An expository paragraph presents facts, gives directions, defines terms, and so on. It should clearly inform readers about a specific subject. An expository essay is one whose chief aim is to present information or to explain something. To expound is to set forth in detail, so a reader will learn some facts about a given subject. In exposition, as in other rhetorical modes, details must be selected and ordered according to the writer's sense of their importance and interest. Although the expository writer isn't primarily taking a stand on an issue, they can't—and shouldn't try to—keep their opinions completely hidden. To expound is to set forth in detail, so that a reader will learn some facts about a given subject. However, no essay is merely a set of facts. Behind all the details lies an attitude, a point of view. There is no interesting way of expounding certain subjects without at least implying a position.

== Argumentation ==

An argument is a claim made to support or encourage an audience towards believing in a certain idea. In ordinary life, it also refers to a discussion between people representing two (or more) disagreeing sides of an issue. It is often conducted orally, and a formal oral argument between two sides is a debate.

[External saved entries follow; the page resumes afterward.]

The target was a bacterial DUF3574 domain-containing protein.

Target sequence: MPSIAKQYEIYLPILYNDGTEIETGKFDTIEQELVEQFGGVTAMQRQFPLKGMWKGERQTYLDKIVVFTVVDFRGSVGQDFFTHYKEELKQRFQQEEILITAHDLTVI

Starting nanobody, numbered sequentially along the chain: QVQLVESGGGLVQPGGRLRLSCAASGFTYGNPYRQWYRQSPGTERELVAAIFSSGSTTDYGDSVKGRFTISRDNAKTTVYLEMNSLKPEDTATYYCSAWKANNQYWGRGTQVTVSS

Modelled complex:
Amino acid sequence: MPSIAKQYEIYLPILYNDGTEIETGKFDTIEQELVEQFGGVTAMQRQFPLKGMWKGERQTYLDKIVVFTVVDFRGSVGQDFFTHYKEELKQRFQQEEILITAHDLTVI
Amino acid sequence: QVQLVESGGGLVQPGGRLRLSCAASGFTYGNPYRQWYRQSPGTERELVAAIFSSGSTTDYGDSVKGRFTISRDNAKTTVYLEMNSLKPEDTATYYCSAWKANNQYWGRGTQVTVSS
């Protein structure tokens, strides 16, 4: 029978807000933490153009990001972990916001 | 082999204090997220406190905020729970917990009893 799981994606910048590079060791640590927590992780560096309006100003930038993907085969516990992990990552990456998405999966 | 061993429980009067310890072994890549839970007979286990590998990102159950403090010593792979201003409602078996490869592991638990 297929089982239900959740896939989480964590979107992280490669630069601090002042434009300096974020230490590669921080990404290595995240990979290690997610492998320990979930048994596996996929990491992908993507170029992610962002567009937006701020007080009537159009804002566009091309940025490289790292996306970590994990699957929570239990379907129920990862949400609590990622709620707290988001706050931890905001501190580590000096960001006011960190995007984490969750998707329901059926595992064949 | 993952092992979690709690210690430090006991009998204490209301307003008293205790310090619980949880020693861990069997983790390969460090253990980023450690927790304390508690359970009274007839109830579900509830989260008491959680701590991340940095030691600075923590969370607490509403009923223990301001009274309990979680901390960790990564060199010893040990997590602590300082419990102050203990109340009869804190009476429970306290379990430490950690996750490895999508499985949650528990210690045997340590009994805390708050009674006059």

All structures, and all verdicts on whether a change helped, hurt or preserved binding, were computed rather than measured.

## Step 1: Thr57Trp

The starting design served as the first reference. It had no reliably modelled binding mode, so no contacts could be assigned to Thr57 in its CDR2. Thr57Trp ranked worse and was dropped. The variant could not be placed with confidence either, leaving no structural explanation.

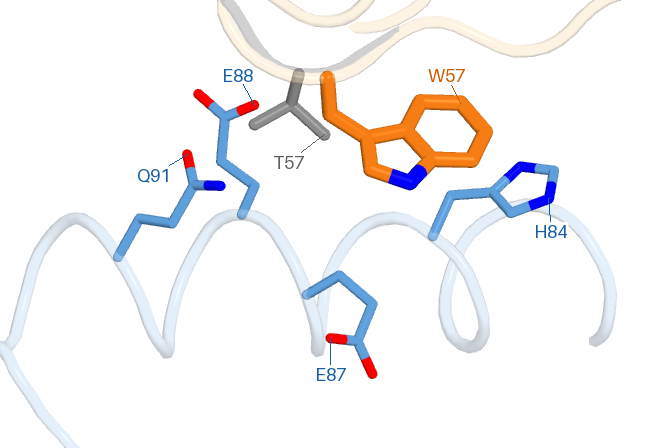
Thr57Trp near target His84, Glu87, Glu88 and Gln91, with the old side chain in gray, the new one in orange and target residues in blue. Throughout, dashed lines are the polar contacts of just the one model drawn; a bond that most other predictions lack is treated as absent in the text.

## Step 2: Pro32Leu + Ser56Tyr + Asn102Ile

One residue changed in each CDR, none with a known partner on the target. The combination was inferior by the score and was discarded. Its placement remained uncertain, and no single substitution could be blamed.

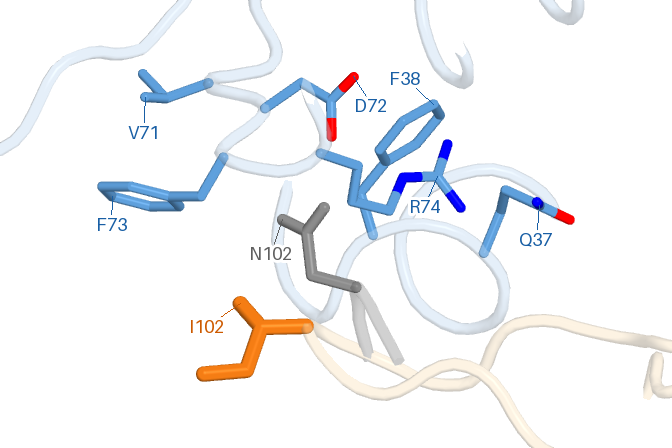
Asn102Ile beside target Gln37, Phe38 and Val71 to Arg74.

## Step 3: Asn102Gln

The purpose of argumentation (also called persuasive writing) is to prove the validity of an idea, or point of view, by presenting sound reasoning, discussion, and argument to thoroughly convince the reader. Persuasive writing/persuasion is a type of argumentation with the additional aim to urge the reader to take some form of action.

Examples include:
- Advertising copy
- Critical reviews
- Critiques
- Editorials
- Job application letter
- Job evaluation
- Letter of recommendation
- Letters to the editor
- Résumés

When an essay writer's position is not implied but openly and centrally maintained, the essay is argumentative. An argument is simply a reasoned attempt to have one's opinions accepted. The ideal is to present supporting evidence which points so plainly to the correctness of one's stand that one can afford to be civil and even generous toward those who believe otherwise.

Another form of persuasive rhetoric is the use of humor or satire in order to make a point about some aspect of life or society. Perhaps the most famous example is Jonathan Swift's "A Modest Proposal".